+++ GIVEN INFORMATION

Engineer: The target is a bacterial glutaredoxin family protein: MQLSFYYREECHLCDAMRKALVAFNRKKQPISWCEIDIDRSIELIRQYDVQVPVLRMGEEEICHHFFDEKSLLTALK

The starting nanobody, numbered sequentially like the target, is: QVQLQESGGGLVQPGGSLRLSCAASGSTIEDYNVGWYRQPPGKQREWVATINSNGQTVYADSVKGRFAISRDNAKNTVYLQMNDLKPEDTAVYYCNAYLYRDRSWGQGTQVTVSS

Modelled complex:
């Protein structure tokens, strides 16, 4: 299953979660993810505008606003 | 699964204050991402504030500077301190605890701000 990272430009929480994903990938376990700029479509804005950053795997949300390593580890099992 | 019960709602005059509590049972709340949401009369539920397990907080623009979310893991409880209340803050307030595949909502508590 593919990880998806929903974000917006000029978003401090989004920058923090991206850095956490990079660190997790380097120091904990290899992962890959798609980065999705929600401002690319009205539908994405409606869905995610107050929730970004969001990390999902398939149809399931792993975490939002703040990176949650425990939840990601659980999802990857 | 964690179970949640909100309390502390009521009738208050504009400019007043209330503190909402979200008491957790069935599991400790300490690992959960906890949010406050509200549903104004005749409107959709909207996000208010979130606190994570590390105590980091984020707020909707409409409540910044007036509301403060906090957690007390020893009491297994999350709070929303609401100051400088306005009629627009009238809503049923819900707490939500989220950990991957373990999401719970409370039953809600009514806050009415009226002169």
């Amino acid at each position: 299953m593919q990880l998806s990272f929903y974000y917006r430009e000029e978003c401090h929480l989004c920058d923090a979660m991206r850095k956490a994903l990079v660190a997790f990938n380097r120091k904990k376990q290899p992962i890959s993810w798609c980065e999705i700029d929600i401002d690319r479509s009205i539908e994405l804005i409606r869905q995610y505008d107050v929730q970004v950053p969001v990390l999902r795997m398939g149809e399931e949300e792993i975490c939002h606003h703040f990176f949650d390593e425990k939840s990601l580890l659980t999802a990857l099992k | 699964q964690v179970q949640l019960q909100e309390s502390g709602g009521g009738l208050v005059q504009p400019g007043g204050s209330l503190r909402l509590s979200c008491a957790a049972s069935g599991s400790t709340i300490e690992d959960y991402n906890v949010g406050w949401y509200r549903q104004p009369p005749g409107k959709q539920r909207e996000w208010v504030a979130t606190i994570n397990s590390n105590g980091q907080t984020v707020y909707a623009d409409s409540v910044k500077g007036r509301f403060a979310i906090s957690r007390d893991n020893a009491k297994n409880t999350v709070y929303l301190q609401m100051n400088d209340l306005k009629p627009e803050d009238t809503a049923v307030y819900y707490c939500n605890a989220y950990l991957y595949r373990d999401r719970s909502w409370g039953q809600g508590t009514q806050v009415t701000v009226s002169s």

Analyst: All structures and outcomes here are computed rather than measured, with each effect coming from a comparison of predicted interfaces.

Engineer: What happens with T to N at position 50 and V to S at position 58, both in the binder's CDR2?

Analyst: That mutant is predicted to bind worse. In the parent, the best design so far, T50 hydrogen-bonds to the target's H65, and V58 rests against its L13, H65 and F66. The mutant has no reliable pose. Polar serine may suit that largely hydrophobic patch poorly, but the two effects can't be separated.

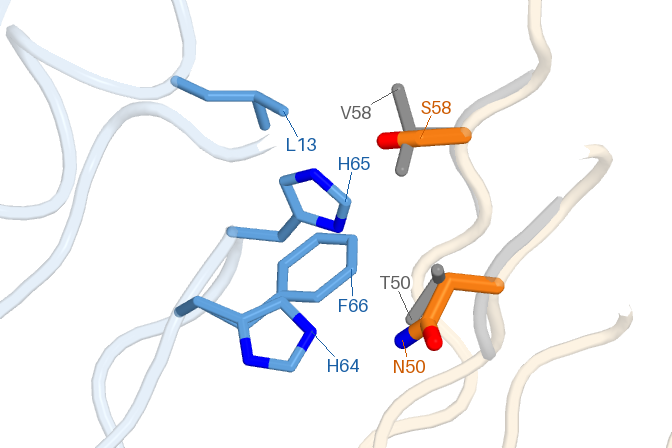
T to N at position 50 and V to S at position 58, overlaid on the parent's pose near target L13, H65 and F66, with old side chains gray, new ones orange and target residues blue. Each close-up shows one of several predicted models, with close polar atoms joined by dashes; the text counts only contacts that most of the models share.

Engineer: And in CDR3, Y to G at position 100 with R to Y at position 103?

++++++

▶ **WHAT YOU ARE ASKED TO DO**:
Since the pictures don't belong in the copy, copy only the rest of the entries above exactly.

▶ **ANSWER SPACE**:
Engineer: The target is a bacterial glutaredoxin family protein: MQLSFYYREECHLCDAMRKALVAFNRKKQPISWCEIDIDRSIELIRQYDVQVPVLRMGEEEICHHFFDEKSLLTALK

The starting nanobody, numbered sequentially like the target, is: QVQLQESGGGLVQPGGSLRLSCAASGSTIEDYNVGWYRQPPGKQREWVATINSNGQTVYADSVKGRFAISRDNAKNTVYLQMNDLKPEDTAVYYCNAYLYRDRSWGQGTQVTVSS

Modelled complex:
């Protein structure tokens, strides 16, 4: 299953979660993810505008606003 | 699964204050991402504030500077301190605890701000 990272430009929480994903990938376990700029479509804005950053795997949300390593580890099992 | 019960709602005059509590049972709340949401009369539920397990907080623009979310893991409880209340803050307030595949909502508590 593919990880998806929903974000917006000029978003401090989004920058923090991206850095956490990079660190997790380097120091904990290899992962890959798609980065999705929600401002690319009205539908994405409606869905995610107050929730970004969001990390999902398939149809399931792993975490939002703040990176949650425990939840990601659980999802990857 | 964690179970949640909100309390502390009521009738208050504009400019007043209330503190909402979200008491957790069935599991400790300490690992959960906890949010406050509200549903104004005749409107959709909207996000208010979130606190994570590390105590980091984020707020909707409409409540910044007036509301403060906090957690007390020893009491297994999350709070929303609401100051400088306005009629627009009238809503049923819900707490939500989220950990991957373990999401719970409370039953809600009514806050009415009226002169």
């Amino acid at each position: 299953m593919q990880l998806s990272f929903y974000y917006r430009e000029e978003c401090h929480l989004c920058d923090a979660m991206r850095k956490a994903l990079v660190a997790f990938n380097r120091k904990k376990q290899p992962i890959s993810w798609c980065e999705i700029d929600i401002d690319r479509s009205i539908e994405l804005i409606r869905q995610y505008d107050v929730q970004v950053p969001v990390l999902r795997m398939g149809e399931e949300e792993i975490c939002h606003h703040f990176f949650d390593e425990k939840s990601l580890l659980t999802a990857l099992k | 699964q964690v179970q949640l019960q909100e309390s502390g709602g009521g009738l208050v005059q504009p400019g007043g204050s209330l503190r909402l509590s979200c008491a957790a049972s069935g599991s400790t709340i300490e690992d959960y991402n906890v949010g406050w949401y509200r549903q104004p009369p005749g409107k959709q539920r909207e996000w208010v504030a979130t606190i994570n397990s590390n105590g980091q907080t984020v707020y909707a623009d409409s409540v910044k500077g007036r509301f403060a979310i906090s957690r007390d893991n020893a009491k297994n409880t999350v709070y929303l301190q609401m100051n400088d209340l306005k009629p627009e803050d009238t809503a049923v307030y819900y707490c939500n605890a989220y950990l991957y595949r373990d999401r719970s909502w409370g039953q809600g508590t009514q806050v009415t701000v009226s002169s």

Analyst: All structures and outcomes here are computed rather than measured, with each effect coming from a comparison of predicted interfaces.

Engineer: What happens with T to N at position 50 and V to S at position 58, both in the binder's CDR2?

Analyst: That mutant is predicted to bind worse. In the parent, the best design so far, T50 hydrogen-bonds to the target's H65, and V58 rests against its L13, H65 and F66. The mutant has no reliable pose. Polar serine may suit that largely hydrophobic patch poorly, but the two effects can't be separated.

T to N at position 50 and V to S at position 58, overlaid on the parent's pose near target L13, H65 and F66, with old side chains gray, new ones orange and target residues blue. Each close-up shows one of several predicted models, with close polar atoms joined by dashes; the text counts only contacts that most of the models share.

Engineer: And in CDR3, Y to G at position 100 with R to Y at position 103?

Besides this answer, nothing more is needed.